It's no secret around here that autumn is my favorite season. I mean, I love all the seasons for their own reasons, and winter, especially, is pretty beloved to me. But there is nothing else like autumn. I will probably write at least one more ode to autumn before this month is out.
One thing I love about autumn is the food. Tea is steaming hot, soups are in, hot chocolate and popcorn become the favored afternoon snack, and baking picks up a bit. Baking is a bit different for us now, as about 10 months ago, we transitioned James to a gluten-free diet. Our hope was that it would help with some behavior issues he had been struggling with. I was very skeptical about trying it, but it was really a last-ditch effort and we were encouraged by the success of many friends with a gluten-free diet. I was so weary of dealing with constant behavior battles, and I was even more weary of everyone we knew either throwing diagnoses at him or complaining about him to me, as though I was unaware of my own child's struggles.

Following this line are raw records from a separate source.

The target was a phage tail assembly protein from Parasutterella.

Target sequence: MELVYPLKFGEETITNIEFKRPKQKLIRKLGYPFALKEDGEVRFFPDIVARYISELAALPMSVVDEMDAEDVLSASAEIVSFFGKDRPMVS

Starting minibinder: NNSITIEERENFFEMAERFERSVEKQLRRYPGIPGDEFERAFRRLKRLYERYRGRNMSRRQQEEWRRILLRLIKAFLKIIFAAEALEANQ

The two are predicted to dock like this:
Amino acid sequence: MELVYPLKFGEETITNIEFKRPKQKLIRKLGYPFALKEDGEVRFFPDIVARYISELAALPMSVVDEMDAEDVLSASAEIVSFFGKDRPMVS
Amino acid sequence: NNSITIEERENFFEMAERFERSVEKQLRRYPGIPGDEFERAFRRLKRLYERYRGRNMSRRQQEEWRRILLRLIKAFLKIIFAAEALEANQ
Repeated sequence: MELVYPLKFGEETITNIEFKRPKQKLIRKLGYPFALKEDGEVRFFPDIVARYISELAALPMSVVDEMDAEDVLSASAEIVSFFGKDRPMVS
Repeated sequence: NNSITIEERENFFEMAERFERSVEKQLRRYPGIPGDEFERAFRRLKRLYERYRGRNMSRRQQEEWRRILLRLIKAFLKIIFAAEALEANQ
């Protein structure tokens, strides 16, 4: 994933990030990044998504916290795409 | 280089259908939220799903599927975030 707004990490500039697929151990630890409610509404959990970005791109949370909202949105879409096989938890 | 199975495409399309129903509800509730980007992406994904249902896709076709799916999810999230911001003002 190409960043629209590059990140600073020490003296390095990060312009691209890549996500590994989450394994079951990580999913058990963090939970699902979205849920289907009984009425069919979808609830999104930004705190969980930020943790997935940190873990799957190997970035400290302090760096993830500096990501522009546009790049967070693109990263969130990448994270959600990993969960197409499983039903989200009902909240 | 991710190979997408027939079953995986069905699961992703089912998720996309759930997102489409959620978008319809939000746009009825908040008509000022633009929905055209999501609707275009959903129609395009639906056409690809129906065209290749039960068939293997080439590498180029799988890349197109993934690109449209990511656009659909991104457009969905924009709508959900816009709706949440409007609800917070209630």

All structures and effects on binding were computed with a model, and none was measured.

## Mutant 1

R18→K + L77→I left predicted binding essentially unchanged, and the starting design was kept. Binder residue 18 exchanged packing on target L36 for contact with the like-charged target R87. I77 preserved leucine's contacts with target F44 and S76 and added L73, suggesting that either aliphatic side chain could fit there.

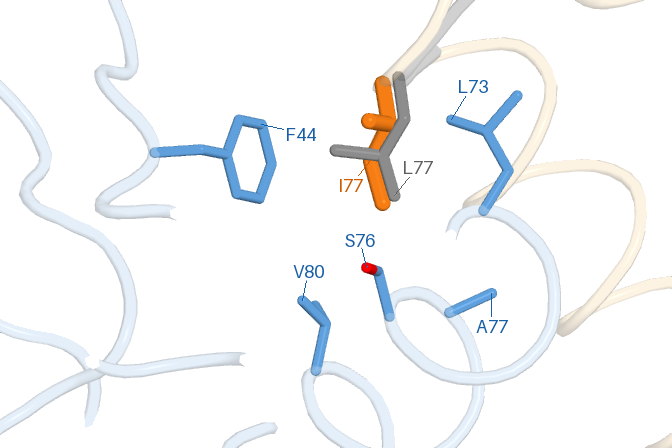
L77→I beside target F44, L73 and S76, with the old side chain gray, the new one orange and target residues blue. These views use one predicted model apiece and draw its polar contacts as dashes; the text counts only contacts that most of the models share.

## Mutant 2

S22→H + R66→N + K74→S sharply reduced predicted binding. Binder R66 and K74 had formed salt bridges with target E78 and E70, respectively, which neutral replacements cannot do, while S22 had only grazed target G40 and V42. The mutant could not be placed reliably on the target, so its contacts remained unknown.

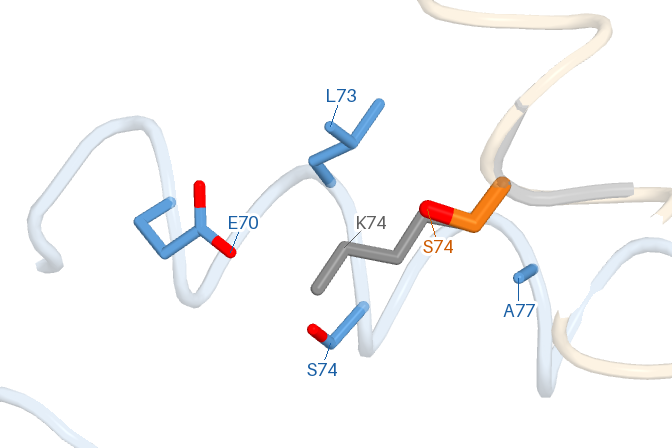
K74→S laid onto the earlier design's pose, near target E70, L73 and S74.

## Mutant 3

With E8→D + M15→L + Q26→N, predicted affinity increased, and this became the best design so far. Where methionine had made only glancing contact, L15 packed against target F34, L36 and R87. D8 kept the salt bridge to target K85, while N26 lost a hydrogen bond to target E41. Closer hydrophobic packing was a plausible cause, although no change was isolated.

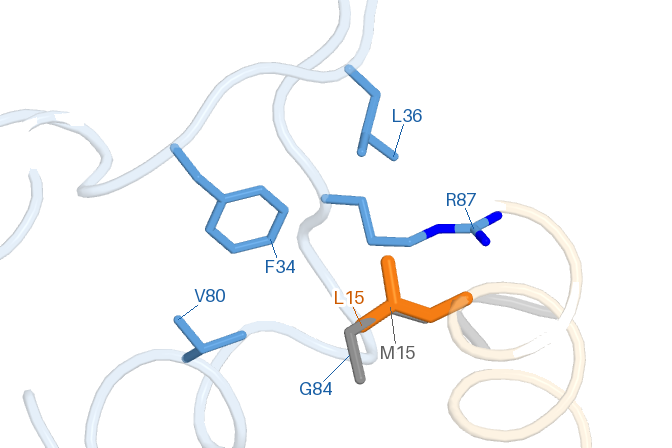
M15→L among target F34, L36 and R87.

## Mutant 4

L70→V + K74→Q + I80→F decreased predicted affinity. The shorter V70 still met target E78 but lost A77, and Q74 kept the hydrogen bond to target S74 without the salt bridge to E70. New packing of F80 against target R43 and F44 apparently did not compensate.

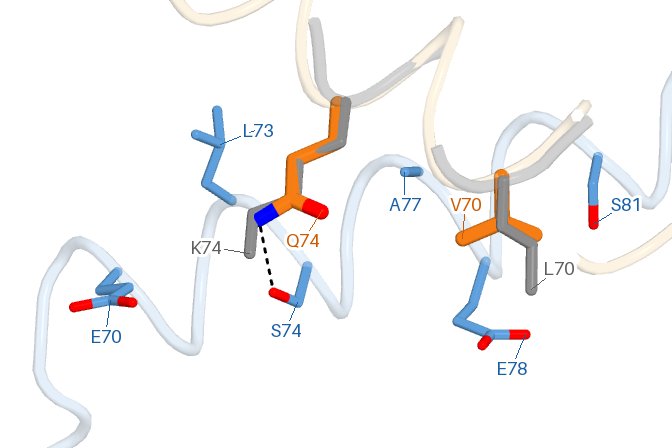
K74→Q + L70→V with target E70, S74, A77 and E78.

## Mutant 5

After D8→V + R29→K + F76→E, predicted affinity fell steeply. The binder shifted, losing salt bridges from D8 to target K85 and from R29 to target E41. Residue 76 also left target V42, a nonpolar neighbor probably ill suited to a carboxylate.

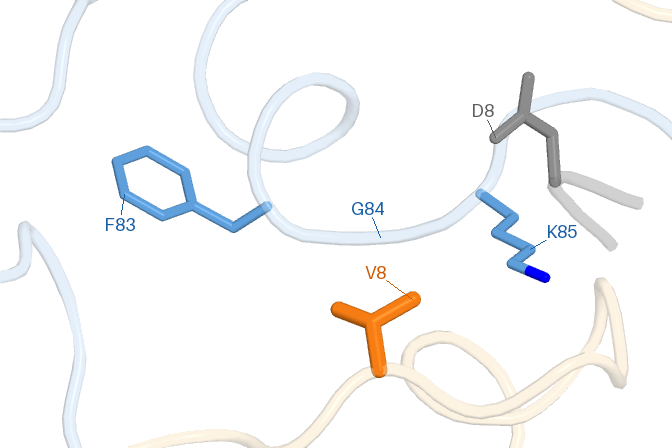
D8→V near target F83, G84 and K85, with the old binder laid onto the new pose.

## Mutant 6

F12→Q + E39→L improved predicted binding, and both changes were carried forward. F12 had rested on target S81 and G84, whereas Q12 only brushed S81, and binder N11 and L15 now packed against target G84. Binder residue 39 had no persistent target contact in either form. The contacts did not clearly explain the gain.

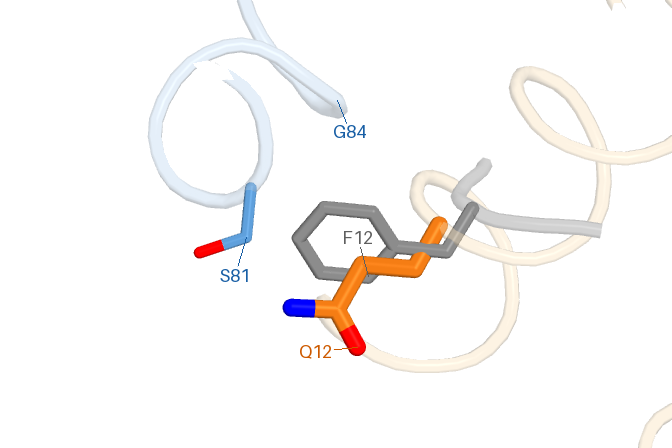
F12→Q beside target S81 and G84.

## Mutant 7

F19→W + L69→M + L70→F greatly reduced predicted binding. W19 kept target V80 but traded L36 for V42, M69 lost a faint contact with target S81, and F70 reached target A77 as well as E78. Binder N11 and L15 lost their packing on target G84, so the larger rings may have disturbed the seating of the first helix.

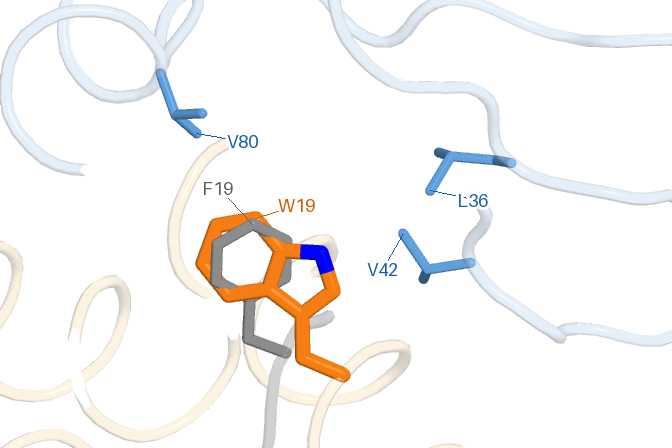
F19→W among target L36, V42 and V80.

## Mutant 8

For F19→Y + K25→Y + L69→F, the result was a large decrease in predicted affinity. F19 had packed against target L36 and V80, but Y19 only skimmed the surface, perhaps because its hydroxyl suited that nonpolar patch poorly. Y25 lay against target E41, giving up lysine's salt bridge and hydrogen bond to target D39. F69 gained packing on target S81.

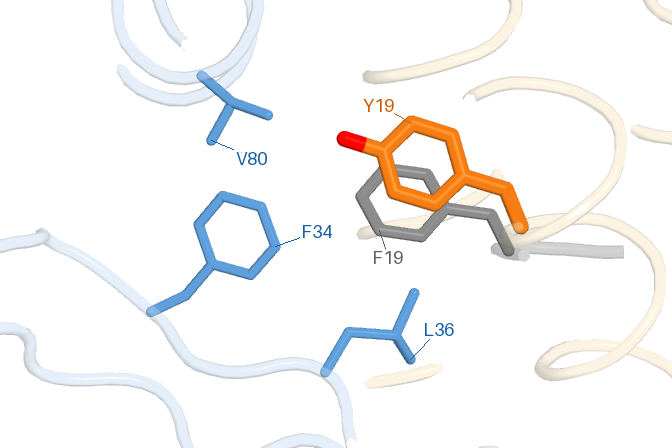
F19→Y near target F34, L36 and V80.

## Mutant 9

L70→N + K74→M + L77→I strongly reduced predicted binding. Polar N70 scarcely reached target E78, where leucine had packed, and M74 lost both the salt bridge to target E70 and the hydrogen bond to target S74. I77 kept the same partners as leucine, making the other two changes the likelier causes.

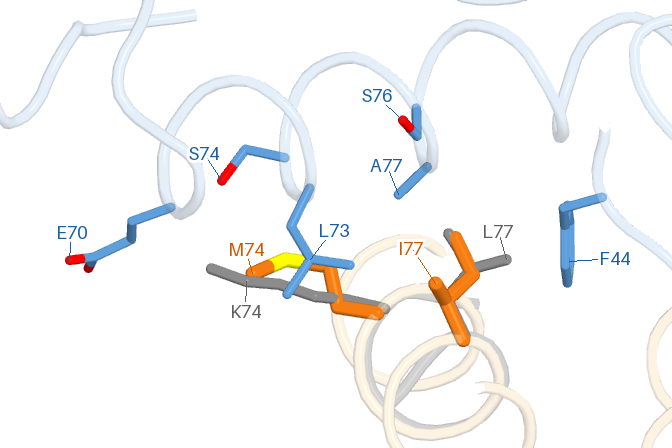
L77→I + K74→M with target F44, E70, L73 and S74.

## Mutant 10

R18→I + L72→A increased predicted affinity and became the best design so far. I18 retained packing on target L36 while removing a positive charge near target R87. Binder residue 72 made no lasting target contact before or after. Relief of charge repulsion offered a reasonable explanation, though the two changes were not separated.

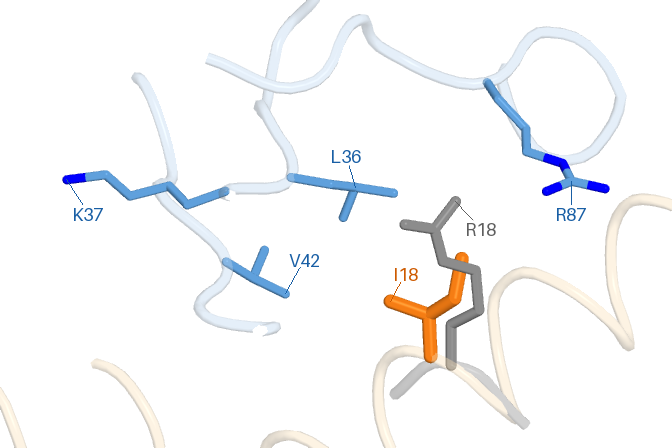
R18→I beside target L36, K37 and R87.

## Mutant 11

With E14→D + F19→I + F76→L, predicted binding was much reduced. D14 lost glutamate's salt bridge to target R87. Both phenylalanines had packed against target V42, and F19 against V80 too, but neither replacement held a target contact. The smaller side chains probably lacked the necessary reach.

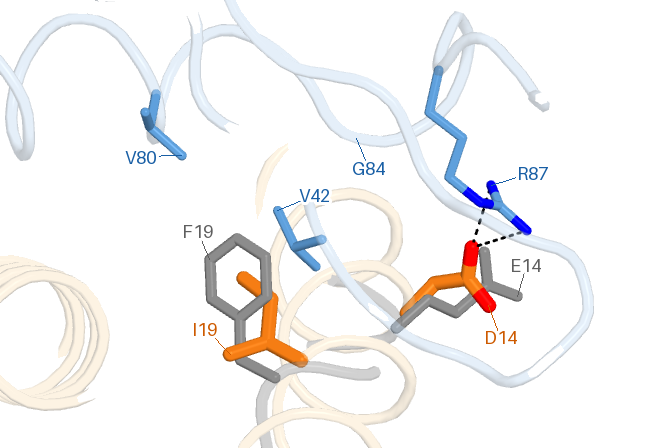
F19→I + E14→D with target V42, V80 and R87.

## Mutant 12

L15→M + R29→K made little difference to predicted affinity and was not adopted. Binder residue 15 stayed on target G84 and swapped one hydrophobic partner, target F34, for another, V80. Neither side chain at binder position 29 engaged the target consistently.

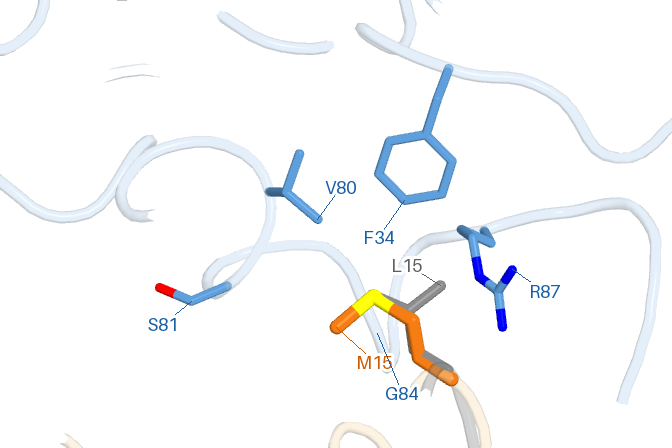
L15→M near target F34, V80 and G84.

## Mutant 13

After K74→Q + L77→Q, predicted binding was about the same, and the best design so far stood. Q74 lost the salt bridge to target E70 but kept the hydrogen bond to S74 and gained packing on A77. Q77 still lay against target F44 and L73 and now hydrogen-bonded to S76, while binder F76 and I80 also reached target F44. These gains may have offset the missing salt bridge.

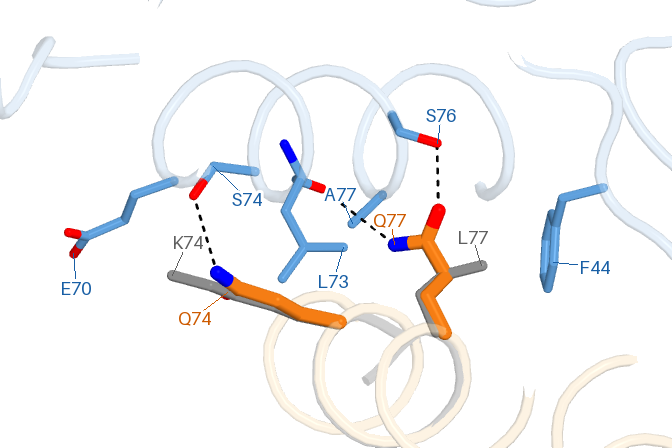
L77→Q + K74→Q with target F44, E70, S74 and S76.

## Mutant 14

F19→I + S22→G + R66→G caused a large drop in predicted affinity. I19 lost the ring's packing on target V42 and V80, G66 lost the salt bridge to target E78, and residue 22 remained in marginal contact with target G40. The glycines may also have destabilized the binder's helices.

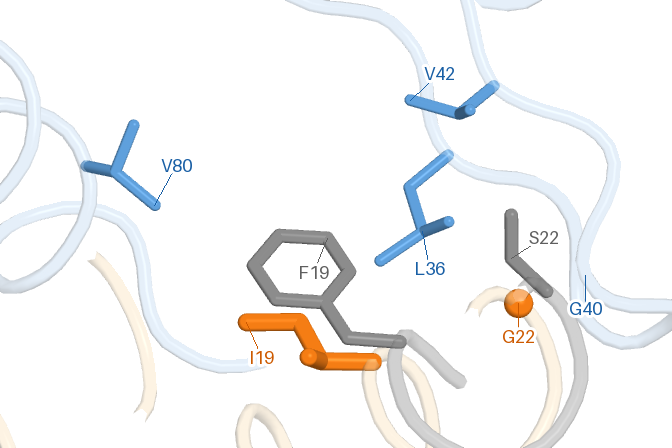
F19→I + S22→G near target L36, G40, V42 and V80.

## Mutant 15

In reality, I knew that none of these "acronym" diagnoses that many of our well-meaning family and friends were suggesting fit the bill. But I knew that his meltdowns weren't helping him, and I could see it wearing on my other children, as well. So we were at a place of (almost) desperation when we decided to try gluten-free.
And it worked. Within a few weeks, he was like a different child. It's not perfect, and he can still work on impulse control, but suddenly he was happier, more relaxed, and healthier. I no longer saw the look of fear and confusion in his eyes as he struggled with meltdowns he didn't understand. People started remarking on how he seemed to be so much more calm and confident. A long-time friend (who'd known him since birth) remarked that he seemed more himself again. I do not know why this has worked for him. But it has.
I'm still trying to learn how to bake well with two handicaps (gluten-free and high altitude), and we've had successes and failures. But it's very worthwhile. I'm no longer finding myself crying at the end of the day about a child I don't know how to help. And that means everything.
In this post: gluten-free popovers from King Arthur flour, and some hot tea, apples (from the market), and the very last few tomatoes (from our one tomato plant), just because.